The HRIStudio SUS mean of 80 (across two completed sessions) compared to the Choregraphe mean of 59.2 is consistent with this expectation. A 20-point gap is practically significant even in a pilot sample: it places the Choregraphe condition below average usability and the HRIStudio condition well above it, across wizards with different programming backgrounds. The Choregraphe score of 42.5 from W-04 falls in a range typically characterized as poor usability, a finding that is especially notable given that W-04 had moderate programming experience and engaged with the tool actively rather than passively.
\section{Limitations}
This study has several limitations that must be considered when interpreting the findings.
\textbf{Sample size.} With six wizard participants ($N = 6$), the study is too small for inferential statistics. The reported scores are descriptive. Patterns in the data can suggest directions for future work but cannot establish causal claims about the effect of the tool on design fidelity or execution reliability.
\textbf{Trial execution without a separate test subject.} Following scheduling difficulties, the study protocol was adjusted so that the wizard executes the designed interaction directly rather than running it for a separate test subject. Because the DFS and ERS are scored against the exported project file and live observation rather than a subject's behavioral responses, this change does not affect the primary quantitative measures. The trial phase evaluates whether the wizard's design executes as specified; the presence or absence of a separate subject does not alter that criterion.
\textbf{Single task.} Both conditions used the same Interactive Storyteller specification. While this controls for task difficulty, it limits generalizability. The task is simple relative to real HRI experiments; the gap between conditions may be larger or smaller with a more complex protocol involving multiple branches or longer interaction sequences.
\textbf{Condition imbalance.} Because participants were randomly assigned, the final sample may distribute programmers unevenly across conditions, confounding the comparison. With a small $N$, random assignment does not guarantee balance across programming background.

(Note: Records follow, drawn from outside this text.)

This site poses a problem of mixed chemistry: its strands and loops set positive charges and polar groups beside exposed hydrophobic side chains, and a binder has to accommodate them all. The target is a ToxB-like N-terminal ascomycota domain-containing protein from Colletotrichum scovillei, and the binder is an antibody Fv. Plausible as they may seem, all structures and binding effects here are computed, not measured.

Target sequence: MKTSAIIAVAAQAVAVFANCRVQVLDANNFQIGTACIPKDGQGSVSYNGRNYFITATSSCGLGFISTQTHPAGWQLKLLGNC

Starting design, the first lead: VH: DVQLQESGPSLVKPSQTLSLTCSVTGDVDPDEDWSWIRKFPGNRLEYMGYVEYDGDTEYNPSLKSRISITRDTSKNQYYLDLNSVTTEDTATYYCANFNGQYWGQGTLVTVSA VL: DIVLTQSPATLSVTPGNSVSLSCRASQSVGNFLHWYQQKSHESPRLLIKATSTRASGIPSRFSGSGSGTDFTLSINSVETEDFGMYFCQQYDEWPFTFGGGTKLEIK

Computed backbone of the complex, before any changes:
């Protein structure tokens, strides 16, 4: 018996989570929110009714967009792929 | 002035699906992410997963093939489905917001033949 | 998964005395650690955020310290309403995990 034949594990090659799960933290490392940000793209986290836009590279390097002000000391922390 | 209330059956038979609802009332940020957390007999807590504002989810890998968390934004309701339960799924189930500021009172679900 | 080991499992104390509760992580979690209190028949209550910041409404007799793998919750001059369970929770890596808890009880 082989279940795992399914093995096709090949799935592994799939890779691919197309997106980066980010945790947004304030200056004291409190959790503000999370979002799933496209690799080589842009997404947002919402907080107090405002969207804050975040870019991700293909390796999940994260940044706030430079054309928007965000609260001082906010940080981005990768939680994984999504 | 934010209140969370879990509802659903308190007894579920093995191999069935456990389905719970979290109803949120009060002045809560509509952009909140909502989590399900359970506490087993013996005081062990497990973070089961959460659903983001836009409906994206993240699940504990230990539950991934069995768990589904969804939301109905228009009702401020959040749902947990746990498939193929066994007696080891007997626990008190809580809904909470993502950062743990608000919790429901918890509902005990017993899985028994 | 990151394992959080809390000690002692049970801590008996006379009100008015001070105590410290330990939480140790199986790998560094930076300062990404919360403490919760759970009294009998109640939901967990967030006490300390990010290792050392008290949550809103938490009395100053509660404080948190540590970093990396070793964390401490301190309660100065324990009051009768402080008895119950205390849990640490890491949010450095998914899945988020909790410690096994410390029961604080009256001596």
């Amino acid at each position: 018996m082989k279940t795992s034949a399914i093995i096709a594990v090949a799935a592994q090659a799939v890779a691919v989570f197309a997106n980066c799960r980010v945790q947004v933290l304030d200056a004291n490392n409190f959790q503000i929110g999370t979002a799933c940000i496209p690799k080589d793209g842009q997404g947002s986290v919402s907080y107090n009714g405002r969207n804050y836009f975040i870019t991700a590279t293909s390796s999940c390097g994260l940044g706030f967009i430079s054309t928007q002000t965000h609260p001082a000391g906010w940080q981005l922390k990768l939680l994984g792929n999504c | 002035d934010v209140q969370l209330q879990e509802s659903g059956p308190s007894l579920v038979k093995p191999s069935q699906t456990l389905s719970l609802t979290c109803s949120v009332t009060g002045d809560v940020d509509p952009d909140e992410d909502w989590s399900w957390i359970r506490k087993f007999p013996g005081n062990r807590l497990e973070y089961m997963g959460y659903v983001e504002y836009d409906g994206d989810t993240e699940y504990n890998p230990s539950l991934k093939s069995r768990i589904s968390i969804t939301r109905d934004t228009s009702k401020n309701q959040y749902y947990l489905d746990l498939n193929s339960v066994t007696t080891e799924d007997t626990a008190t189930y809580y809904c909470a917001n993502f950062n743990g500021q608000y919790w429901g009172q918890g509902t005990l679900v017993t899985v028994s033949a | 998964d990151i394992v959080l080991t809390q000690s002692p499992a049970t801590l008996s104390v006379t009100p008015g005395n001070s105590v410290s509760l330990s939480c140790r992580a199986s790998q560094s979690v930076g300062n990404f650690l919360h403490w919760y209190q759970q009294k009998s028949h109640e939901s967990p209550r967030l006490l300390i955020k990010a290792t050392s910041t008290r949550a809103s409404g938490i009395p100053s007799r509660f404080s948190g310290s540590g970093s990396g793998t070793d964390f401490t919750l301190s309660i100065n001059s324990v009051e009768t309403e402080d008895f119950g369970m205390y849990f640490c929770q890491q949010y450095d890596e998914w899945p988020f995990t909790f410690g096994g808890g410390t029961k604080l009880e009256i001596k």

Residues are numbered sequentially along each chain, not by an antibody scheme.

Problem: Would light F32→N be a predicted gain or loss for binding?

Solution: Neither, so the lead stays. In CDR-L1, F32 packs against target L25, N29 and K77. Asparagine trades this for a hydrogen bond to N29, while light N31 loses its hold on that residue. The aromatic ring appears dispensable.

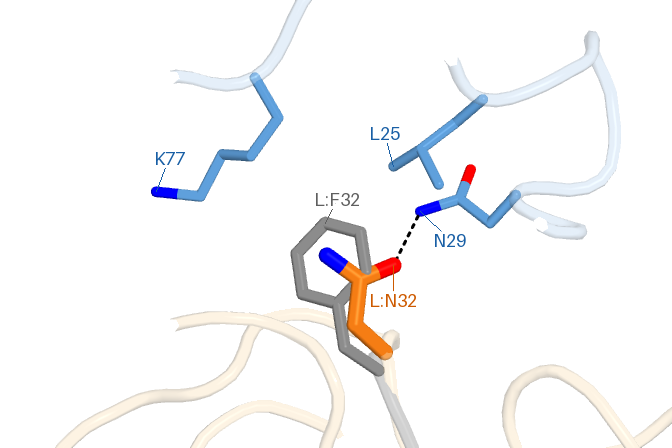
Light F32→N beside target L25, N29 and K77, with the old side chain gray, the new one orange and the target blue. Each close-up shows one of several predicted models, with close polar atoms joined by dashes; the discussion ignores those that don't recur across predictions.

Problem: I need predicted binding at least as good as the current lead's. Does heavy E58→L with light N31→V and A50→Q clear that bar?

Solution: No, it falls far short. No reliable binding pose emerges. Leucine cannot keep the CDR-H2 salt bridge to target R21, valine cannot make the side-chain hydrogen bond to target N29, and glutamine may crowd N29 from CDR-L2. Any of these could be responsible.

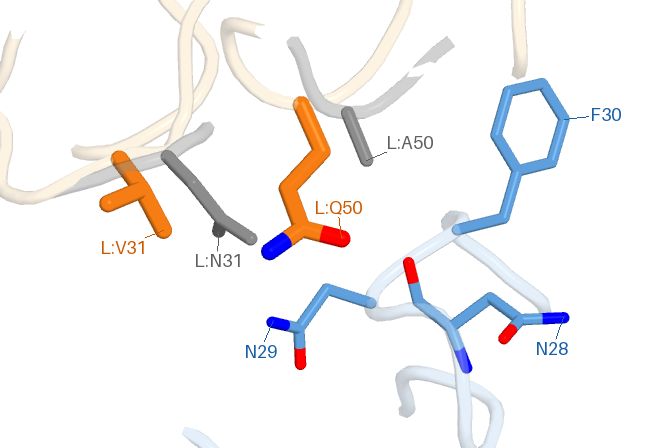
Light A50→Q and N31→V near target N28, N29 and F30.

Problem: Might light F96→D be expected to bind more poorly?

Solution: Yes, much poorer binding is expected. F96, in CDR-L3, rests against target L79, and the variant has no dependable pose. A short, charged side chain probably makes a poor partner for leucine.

\textbf{Platform version.} HRIStudio is under active development. The version used in this study represents the system at a specific point in time. Future iterations may change how the wizard interface presents protocol steps, how branch conditions are constructed during the design phase, or how protocol enforcement is applied during execution. Any of these changes could affect how easily a non-programmer completes the design challenge or how reliably the tool enforces the specification during the trial, potentially altering the DFS and ERS scores observed under otherwise identical conditions. Results from this study therefore describe the system as it existed at the time of data collection and may not generalize to later releases.
\section{Chapter Summary}
This chapter interpreted the results of five completed pilot sessions against the two research questions and connected the findings to prior work. Across all primary measures, the directional evidence favors HRIStudio. The Choregraphe condition produced a mean DFS of 56.7, mean ERS of 66.7, and mean SUS of 59.2, with design phase overruns in all three sessions and branching failures or absences in two. The two completed HRIStudio sessions produced mean DFS and ERS scores of 100 and 95 respectively, mean SUS of 80, both design phases within the allocation, and no speech content deviations. The specification deviation observed in W-01 illustrates the reproducibility problem concretely; its absence in the HRIStudio condition is consistent with the enforcement model's design intent. One HRIStudio session (W-06) remains; its results will complete the condition comparison. The limitations of this pilot study, including sample size, task simplicity, and condition imbalance by programming background, are acknowledged and inform the future directions described in Chapter~\ref{ch:conclusion}.